■ **WORK ITEM**
Everything from the first line below through the line with "Predicted complex (target, then" is to be transcribed exactly, and nothing past it.

══════════

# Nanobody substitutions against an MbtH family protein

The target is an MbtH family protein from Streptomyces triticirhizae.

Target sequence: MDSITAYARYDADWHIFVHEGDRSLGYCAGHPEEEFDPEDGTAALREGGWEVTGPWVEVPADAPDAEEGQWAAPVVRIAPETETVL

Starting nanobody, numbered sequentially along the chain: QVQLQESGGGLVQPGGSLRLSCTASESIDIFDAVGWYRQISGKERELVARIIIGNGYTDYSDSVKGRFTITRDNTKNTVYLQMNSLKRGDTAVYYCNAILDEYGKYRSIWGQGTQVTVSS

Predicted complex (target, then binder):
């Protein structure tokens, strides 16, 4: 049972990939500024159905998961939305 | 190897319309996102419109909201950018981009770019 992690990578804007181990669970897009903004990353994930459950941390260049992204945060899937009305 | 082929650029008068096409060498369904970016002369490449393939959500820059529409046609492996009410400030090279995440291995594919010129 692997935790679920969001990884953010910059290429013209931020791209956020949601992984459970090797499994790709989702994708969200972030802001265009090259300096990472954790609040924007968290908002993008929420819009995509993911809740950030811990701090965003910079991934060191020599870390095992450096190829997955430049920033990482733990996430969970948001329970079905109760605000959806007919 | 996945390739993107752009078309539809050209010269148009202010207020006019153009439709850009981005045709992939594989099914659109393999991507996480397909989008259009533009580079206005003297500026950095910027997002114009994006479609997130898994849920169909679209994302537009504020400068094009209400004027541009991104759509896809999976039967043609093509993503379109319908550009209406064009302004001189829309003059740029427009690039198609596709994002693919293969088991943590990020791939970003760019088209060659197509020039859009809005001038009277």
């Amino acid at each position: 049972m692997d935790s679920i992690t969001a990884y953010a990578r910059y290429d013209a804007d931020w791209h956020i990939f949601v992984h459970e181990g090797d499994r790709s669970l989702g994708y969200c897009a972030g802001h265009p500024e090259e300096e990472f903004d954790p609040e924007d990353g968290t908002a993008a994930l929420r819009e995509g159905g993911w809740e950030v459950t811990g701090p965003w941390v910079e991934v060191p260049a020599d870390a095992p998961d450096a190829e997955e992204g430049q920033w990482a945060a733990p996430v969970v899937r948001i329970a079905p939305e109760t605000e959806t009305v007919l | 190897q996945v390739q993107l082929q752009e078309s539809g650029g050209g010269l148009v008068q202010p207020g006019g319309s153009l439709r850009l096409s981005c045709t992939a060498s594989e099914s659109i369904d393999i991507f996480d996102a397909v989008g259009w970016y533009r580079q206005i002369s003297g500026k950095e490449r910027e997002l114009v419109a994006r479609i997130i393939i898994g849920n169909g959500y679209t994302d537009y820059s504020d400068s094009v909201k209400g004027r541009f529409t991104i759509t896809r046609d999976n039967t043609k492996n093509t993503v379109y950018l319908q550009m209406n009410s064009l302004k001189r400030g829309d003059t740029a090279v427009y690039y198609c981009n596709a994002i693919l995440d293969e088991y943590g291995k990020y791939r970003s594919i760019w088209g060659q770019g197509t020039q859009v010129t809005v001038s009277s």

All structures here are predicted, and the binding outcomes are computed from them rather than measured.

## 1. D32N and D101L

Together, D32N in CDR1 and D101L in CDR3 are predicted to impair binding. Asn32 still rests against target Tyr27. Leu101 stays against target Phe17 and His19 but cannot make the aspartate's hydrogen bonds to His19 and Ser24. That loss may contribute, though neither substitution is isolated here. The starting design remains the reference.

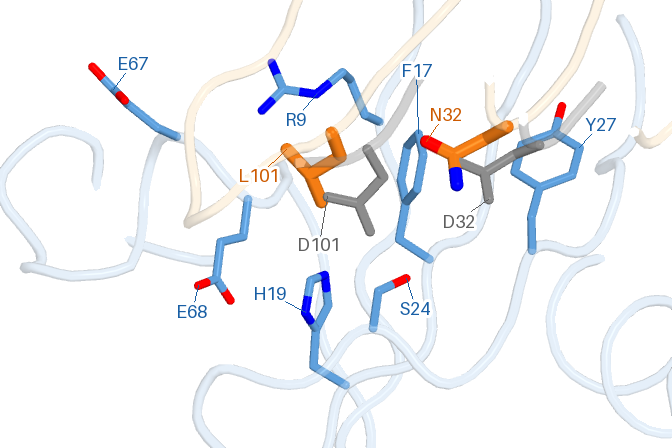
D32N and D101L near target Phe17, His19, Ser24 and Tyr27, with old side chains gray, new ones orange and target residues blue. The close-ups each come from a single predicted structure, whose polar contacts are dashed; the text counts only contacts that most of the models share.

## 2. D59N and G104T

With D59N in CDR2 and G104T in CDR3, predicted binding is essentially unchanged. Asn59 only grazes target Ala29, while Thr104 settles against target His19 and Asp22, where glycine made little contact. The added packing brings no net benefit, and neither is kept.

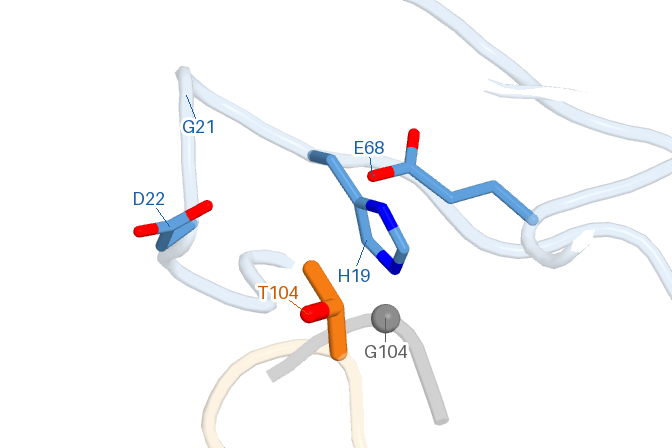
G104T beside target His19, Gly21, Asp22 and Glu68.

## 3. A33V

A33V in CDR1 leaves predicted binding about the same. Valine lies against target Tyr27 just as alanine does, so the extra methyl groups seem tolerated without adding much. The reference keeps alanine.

══════════

■ **RESULT BELOW**
# Nanobody substitutions against an MbtH family protein

The target is an MbtH family protein from Streptomyces triticirhizae.

Target sequence: MDSITAYARYDADWHIFVHEGDRSLGYCAGHPEEEFDPEDGTAALREGGWEVTGPWVEVPADAPDAEEGQWAAPVVRIAPETETVL

Starting nanobody, numbered sequentially along the chain: QVQLQESGGGLVQPGGSLRLSCTASESIDIFDAVGWYRQISGKERELVARIIIGNGYTDYSDSVKGRFTITRDNTKNTVYLQMNSLKRGDTAVYYCNAILDEYGKYRSIWGQGTQVTVSS

Predicted complex (target, then binder):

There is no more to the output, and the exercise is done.